Sherlock crawls around on the floor in the most undignified and ridiculous way and finally asks for John's forgiveness for all the hurt he has caused him. John quotes canon and tells Sherlock that of course he forgives him as he's the best and the wisest man that he has ever known. Under the circumstances they find themselves in I beg to differ.
The actors all enthuse about the clever writing, but on paper it must have been even more obvious that nothing makes any sense. Perhaps Paul McGuigan could have salvaged this in part with a genius stroke of direction, but Jeremy Lovering was just not up to the job. His style feels old fashioned, as if he has just discovered dark and gritty and thinks it's a new and original thing. Lens flares! I beg you. His style misses all the seemingly effortless grace and elegance we're used to from McGuigan.
Even where he tries to build upon the groundwork McGuigan did regarding the on-screen deductions it doesn't look clear and sharp the way you would expect a genius mind to work. For instance in the case of the skeleton mystery although the idea with the onscreen references turning into the things they represent ("moth balls" bobbles away as a lot of little balls while "fire damage" burns itself out) seems cute, it rather distracts than underlines. It's unnecessary frippery and a far cry from the clean execution of the McGuigan era.

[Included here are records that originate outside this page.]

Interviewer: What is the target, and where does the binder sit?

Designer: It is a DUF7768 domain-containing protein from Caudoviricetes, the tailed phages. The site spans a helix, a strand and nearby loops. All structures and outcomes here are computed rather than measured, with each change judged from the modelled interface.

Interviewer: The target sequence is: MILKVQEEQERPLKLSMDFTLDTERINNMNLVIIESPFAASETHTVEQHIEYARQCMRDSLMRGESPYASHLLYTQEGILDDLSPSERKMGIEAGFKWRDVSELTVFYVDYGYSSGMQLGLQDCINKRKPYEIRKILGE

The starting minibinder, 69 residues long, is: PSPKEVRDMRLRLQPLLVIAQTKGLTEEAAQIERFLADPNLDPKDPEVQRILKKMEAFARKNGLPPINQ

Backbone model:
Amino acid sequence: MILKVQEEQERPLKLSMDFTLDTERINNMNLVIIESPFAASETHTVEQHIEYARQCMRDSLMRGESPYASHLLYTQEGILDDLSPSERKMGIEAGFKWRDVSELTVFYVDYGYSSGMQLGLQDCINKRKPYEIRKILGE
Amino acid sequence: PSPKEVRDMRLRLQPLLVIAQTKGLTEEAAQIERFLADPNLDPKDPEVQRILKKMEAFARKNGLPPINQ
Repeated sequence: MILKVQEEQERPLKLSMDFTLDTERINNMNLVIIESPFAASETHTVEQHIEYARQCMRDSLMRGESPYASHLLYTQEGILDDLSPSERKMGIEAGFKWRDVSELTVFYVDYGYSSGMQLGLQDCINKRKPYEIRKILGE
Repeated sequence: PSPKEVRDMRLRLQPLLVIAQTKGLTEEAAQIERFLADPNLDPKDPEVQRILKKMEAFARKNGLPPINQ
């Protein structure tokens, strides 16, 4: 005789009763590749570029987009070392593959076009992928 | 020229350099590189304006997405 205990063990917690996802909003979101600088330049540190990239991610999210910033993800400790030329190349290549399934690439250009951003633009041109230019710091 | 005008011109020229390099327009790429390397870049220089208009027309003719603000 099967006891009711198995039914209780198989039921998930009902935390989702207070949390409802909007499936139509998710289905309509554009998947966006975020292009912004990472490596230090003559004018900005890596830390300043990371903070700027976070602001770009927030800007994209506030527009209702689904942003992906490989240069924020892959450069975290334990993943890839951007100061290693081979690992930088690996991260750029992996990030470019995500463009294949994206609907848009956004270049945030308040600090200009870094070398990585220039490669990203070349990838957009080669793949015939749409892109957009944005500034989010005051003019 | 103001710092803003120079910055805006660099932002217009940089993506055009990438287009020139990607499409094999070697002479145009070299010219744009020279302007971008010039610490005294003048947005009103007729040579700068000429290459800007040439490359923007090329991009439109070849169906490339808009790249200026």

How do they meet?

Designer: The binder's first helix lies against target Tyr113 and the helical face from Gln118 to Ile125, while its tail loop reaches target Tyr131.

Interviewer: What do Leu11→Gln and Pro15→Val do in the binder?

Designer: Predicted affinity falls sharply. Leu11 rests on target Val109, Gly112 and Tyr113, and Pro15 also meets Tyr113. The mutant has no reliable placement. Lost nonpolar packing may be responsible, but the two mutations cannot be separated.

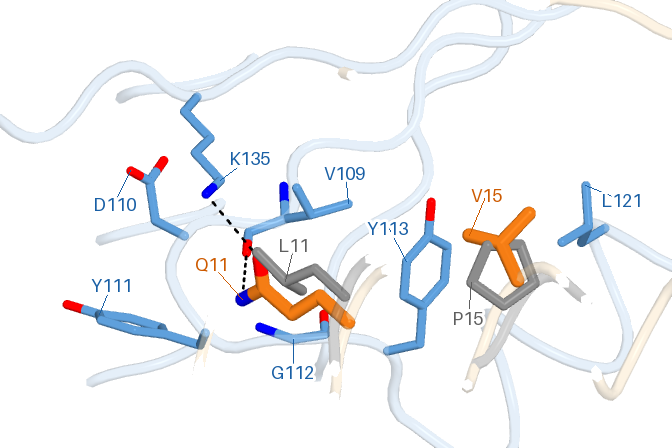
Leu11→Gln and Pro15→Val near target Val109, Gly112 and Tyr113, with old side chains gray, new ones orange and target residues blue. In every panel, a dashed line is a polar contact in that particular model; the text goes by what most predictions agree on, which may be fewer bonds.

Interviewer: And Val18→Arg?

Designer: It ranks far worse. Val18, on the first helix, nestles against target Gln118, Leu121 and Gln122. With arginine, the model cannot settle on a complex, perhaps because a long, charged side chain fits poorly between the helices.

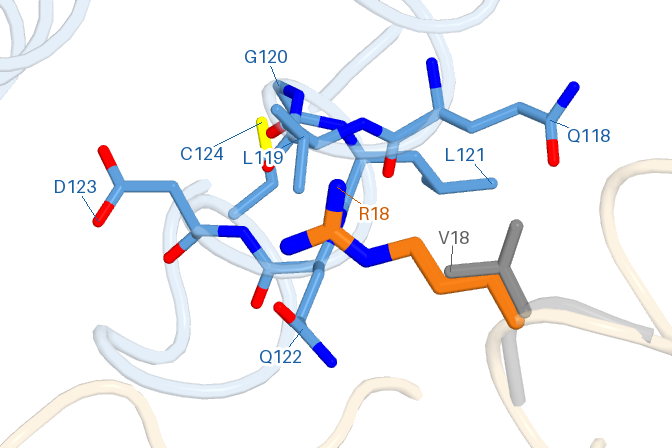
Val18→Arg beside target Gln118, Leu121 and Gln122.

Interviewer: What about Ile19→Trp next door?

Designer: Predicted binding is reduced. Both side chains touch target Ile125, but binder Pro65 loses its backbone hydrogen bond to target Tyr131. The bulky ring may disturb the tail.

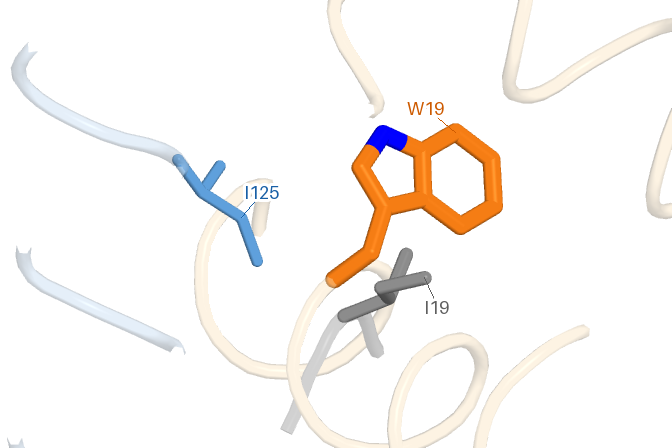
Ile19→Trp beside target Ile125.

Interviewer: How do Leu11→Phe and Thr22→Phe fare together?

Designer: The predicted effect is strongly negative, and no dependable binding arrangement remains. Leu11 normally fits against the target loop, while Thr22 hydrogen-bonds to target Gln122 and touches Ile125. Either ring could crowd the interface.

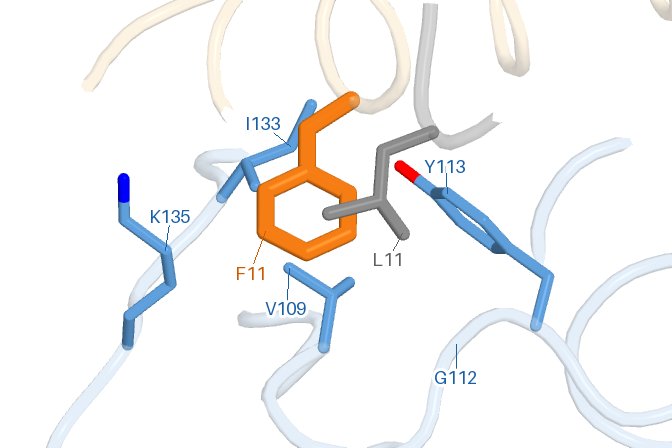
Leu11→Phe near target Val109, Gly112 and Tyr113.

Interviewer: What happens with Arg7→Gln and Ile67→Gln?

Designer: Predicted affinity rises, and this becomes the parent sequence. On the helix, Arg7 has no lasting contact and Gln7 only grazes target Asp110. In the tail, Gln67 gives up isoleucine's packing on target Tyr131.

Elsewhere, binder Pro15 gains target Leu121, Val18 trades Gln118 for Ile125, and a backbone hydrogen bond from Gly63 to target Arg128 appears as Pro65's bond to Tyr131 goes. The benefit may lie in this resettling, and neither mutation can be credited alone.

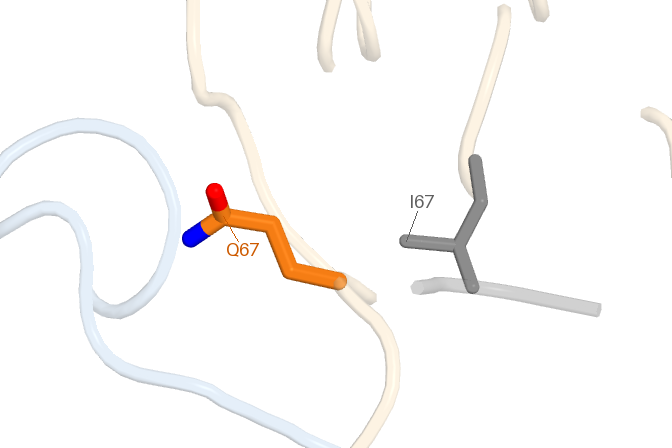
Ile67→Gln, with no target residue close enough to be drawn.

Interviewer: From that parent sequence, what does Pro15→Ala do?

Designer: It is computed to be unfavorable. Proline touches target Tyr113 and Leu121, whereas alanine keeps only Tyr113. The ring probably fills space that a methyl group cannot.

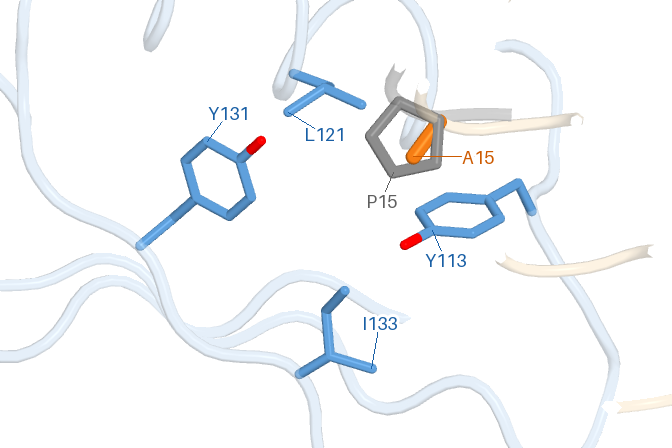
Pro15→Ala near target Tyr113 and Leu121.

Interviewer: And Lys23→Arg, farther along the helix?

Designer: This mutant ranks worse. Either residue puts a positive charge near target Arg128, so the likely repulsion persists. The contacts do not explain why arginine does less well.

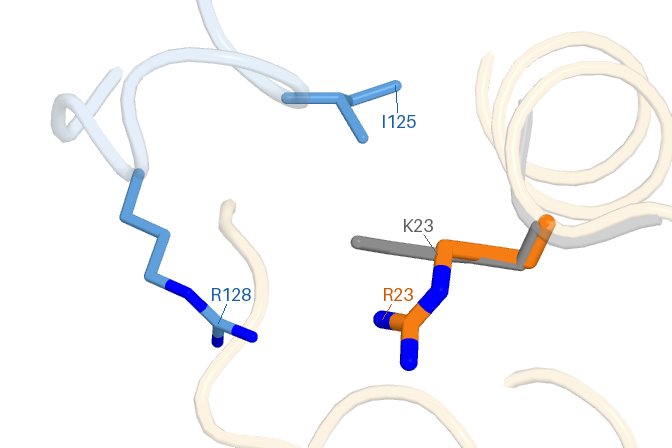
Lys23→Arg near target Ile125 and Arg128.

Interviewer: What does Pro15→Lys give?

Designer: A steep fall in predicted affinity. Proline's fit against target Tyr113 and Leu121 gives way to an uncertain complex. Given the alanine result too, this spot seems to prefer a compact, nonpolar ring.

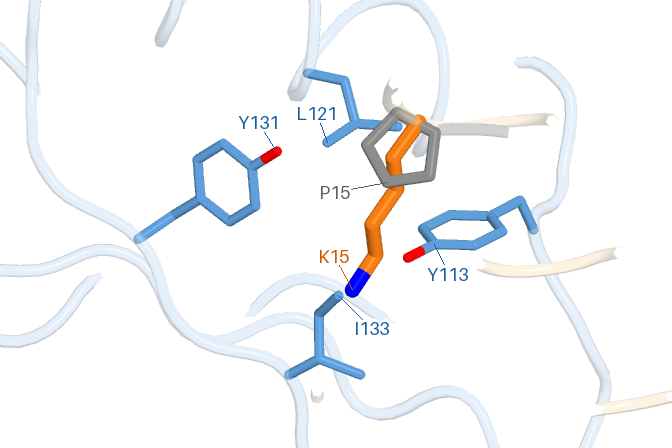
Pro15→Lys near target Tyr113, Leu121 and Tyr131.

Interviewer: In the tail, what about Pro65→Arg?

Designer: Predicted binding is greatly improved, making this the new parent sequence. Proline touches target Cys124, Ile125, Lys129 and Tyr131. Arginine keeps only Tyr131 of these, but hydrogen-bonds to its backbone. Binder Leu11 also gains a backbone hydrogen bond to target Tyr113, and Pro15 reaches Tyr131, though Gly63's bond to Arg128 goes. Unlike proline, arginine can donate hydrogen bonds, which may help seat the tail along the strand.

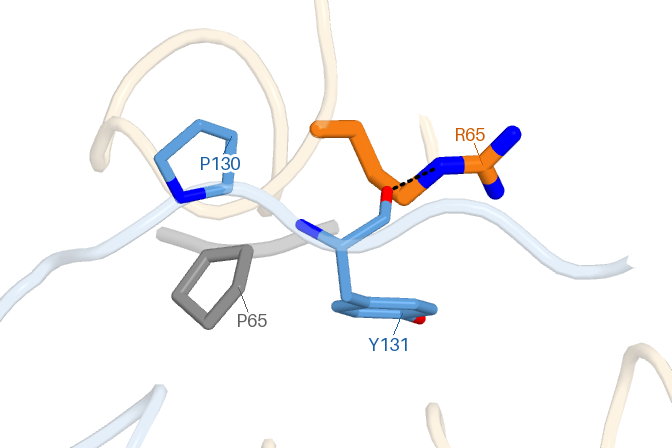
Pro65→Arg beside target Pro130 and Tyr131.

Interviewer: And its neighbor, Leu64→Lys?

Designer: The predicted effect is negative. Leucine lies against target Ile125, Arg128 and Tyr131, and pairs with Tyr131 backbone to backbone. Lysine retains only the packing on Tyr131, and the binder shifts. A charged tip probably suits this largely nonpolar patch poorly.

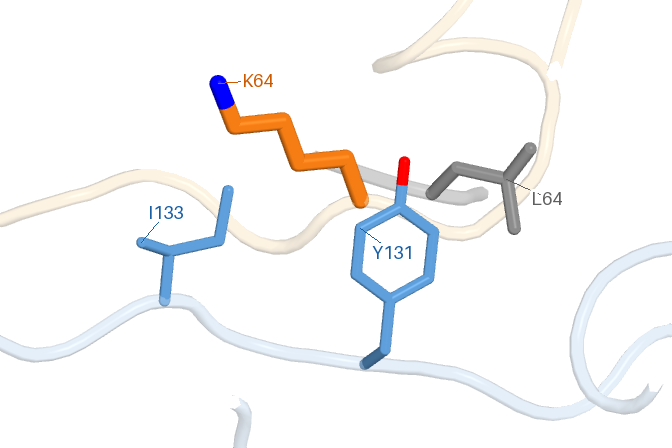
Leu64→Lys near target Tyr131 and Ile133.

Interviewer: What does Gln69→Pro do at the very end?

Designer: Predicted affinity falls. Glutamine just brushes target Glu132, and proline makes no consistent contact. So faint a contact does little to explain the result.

Despite the urgent music and the whizzing up and down stairs by bike the chase scene lacks tension as it takes them forever to get to their destination. When a chase scene is actually boring, what does that say about the direction?
In the intercut scenes it seemed that often the right time for the cut was missed and scenes were either too long or too short, but never really balanced.
Also, if we're now going for light and fluffy, why choose a director who wants to do dark and gritty? It doesn't compute.
As for the solution to the jump, it never really interested me that much. We've probably all read a lot of theories – one was bound to be the right one, whatever Steven Moffat said. He bragged a lot about how everyone had missed a crucial point and how what they were doing was so terribly clever that no one would ever guess it. Forget it. A million people left alone to speculate for two years? It's like with the monkeys and the type writers – someone would finally write Goethe's Faust.
I did wonder what they were going to do that had not been speculated online, but trusted them to come up with something original as promised. Sadly, they copped out, but that is the least of my worries.
Far worse to waste an entire precious episode of only three(!) on fan w... erm, service. Other reviews describe the episode as a "love letter to fandom". Well, I guess, it's the idea that counts. I would have felt really loved if I had been given an epsiode that I could love back.
Yes, Sherlock has fans inside the Sherlock universe and as such it was not really a breaching of the fourth wall, but the references were too heavy handed for my taste and took up too much time that would have been spent better on more important issues. Some graffiti saying "#Sherlocklives" or 'I believe in Sherlock' casually shown as John or Lestrade move around London would have done the trick.
It's a shame because this episode has lots of lovely scenes and shots that would just shine in the right context. Sadly, nothing really gels. The story never commits to anything. The moment it comes close to anything feeling real and true, it dances away again, afraid of it's own shadow.
Apparently we're now done with Sherlock, the crime drama, and are headed towards Sherlock, the sitcom. I don't think I'm onboard with this.